Activity:
From the entries below, say how many lines carry the word "overlaid", and give nothing but the number.

Data:
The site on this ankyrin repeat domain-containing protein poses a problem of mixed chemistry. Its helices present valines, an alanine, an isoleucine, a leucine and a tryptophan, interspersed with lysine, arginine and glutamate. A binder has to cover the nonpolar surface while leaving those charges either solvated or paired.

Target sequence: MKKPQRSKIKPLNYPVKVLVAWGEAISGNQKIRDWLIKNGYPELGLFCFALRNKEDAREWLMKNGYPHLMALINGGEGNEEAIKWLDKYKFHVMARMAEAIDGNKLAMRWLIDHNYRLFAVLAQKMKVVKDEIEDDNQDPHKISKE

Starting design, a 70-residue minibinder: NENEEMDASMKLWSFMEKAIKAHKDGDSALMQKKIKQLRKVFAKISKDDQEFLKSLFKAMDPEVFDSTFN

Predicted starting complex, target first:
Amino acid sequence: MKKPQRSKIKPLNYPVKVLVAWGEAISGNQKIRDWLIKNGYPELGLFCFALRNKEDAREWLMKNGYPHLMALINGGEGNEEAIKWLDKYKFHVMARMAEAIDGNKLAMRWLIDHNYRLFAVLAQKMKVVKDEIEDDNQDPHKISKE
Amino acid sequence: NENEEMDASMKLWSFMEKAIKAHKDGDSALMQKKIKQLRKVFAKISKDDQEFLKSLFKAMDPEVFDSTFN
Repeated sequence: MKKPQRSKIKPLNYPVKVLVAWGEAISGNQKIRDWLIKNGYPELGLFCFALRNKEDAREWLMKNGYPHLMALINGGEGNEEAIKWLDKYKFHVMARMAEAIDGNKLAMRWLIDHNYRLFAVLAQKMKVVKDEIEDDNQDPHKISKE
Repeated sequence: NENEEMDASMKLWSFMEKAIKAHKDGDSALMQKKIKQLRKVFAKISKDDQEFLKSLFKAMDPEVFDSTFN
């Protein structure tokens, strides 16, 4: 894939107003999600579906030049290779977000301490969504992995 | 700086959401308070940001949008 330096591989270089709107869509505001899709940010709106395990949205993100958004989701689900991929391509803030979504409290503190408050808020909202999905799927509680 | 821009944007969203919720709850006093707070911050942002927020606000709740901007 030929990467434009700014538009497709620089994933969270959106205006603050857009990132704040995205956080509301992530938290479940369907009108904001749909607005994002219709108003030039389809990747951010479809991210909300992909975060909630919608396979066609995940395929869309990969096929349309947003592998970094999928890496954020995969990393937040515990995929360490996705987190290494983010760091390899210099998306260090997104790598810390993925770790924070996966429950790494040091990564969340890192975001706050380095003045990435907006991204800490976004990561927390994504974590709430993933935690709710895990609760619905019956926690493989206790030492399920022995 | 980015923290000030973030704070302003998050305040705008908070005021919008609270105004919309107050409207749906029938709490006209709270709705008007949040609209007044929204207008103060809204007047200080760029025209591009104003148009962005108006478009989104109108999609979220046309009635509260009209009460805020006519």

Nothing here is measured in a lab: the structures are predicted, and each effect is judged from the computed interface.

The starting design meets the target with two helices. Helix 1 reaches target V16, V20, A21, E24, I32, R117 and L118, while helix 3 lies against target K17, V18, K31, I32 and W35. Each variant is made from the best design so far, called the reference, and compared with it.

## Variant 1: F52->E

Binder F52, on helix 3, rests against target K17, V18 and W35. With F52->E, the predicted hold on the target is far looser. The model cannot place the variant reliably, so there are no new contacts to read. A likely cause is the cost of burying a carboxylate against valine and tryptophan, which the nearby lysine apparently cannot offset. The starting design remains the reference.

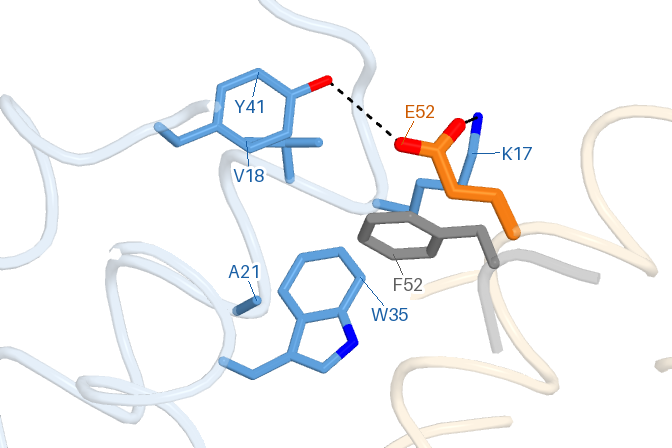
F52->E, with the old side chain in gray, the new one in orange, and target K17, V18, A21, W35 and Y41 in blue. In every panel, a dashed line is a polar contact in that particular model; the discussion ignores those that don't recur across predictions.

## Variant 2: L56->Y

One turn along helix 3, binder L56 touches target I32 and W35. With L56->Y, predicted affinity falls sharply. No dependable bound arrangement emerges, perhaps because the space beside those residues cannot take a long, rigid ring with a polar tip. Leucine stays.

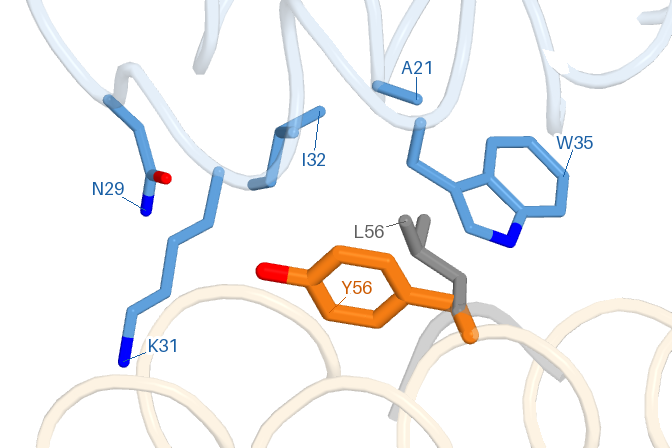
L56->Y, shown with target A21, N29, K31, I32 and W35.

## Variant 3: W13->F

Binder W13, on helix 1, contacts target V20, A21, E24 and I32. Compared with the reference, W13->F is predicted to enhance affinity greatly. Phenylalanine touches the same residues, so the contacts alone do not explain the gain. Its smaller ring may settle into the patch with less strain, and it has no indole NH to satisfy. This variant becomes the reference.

--

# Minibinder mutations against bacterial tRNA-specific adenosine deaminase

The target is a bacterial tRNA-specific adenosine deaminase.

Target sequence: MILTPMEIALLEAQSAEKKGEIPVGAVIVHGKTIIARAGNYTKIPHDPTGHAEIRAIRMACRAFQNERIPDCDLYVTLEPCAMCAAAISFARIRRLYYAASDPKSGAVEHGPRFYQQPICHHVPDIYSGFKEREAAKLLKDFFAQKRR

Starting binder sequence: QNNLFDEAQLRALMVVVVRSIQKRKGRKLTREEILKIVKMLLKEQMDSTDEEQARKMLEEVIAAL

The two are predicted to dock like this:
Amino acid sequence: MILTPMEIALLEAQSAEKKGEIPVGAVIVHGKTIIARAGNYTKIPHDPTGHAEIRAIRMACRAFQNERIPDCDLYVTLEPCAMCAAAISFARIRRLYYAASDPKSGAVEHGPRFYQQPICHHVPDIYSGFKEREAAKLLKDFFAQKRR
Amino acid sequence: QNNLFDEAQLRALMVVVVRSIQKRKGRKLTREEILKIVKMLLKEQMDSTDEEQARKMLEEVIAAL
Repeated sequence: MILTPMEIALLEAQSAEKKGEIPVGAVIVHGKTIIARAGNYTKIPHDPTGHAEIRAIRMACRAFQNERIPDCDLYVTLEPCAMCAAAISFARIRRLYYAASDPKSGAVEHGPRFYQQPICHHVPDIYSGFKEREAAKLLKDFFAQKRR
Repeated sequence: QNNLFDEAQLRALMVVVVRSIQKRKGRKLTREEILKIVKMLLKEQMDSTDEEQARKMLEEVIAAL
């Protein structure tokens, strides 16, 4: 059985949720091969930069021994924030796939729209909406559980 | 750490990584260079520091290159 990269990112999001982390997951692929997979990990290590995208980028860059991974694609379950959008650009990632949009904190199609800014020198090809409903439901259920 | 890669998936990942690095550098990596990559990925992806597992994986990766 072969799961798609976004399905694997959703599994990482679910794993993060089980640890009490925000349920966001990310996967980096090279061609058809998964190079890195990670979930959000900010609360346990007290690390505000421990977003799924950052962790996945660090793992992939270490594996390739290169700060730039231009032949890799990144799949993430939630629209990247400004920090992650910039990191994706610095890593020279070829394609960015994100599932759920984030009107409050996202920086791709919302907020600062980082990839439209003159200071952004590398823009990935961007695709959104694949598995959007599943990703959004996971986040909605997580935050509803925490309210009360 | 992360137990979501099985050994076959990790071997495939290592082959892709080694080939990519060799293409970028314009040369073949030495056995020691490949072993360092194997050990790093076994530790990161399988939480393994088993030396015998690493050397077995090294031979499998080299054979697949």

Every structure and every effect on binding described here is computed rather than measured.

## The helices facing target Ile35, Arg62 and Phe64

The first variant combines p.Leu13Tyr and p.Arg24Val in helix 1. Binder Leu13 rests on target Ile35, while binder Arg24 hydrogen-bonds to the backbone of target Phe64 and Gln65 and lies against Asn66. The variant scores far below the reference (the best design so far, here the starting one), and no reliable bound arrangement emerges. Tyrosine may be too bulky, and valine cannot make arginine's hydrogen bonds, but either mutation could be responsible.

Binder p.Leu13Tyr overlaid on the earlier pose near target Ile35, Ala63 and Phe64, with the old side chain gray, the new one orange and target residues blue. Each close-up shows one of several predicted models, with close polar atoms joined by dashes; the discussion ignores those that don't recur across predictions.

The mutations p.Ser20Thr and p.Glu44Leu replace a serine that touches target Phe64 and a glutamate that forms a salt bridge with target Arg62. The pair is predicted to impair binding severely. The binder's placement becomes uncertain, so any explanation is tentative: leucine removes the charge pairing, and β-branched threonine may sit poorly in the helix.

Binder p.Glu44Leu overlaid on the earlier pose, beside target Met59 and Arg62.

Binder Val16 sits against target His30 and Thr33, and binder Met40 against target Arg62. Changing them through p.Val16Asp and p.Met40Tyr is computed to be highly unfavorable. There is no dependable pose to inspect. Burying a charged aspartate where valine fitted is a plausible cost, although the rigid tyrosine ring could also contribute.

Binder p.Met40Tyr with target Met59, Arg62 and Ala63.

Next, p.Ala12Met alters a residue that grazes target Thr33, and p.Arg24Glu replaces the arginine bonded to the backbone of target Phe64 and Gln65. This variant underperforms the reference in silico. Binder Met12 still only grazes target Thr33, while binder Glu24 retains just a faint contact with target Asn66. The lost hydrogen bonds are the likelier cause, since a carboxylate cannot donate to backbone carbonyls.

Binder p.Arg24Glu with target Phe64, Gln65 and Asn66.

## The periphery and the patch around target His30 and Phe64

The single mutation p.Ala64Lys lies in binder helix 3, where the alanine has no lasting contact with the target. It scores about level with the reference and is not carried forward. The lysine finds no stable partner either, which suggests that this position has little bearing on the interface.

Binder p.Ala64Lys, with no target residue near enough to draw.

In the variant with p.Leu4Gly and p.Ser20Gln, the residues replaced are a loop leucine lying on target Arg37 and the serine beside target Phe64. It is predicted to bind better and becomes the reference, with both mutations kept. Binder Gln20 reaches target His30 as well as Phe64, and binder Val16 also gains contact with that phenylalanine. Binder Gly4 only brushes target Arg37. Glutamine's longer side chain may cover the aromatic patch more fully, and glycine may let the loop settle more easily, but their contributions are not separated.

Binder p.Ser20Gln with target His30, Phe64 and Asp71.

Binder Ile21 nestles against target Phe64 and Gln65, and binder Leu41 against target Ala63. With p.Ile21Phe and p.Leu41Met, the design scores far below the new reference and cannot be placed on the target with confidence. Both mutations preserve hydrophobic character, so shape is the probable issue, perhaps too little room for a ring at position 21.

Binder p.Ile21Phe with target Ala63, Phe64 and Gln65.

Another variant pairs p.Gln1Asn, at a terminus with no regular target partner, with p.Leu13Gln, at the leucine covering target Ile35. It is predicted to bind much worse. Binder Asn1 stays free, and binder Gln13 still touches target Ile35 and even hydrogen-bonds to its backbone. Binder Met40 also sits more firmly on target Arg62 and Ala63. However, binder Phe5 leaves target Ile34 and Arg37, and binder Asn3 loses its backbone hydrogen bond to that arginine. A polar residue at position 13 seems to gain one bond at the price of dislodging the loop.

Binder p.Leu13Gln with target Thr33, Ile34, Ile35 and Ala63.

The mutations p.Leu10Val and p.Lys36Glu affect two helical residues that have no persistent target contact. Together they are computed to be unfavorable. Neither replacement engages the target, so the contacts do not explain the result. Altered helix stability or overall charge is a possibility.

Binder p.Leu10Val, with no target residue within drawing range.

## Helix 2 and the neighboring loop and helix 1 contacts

Response area:
2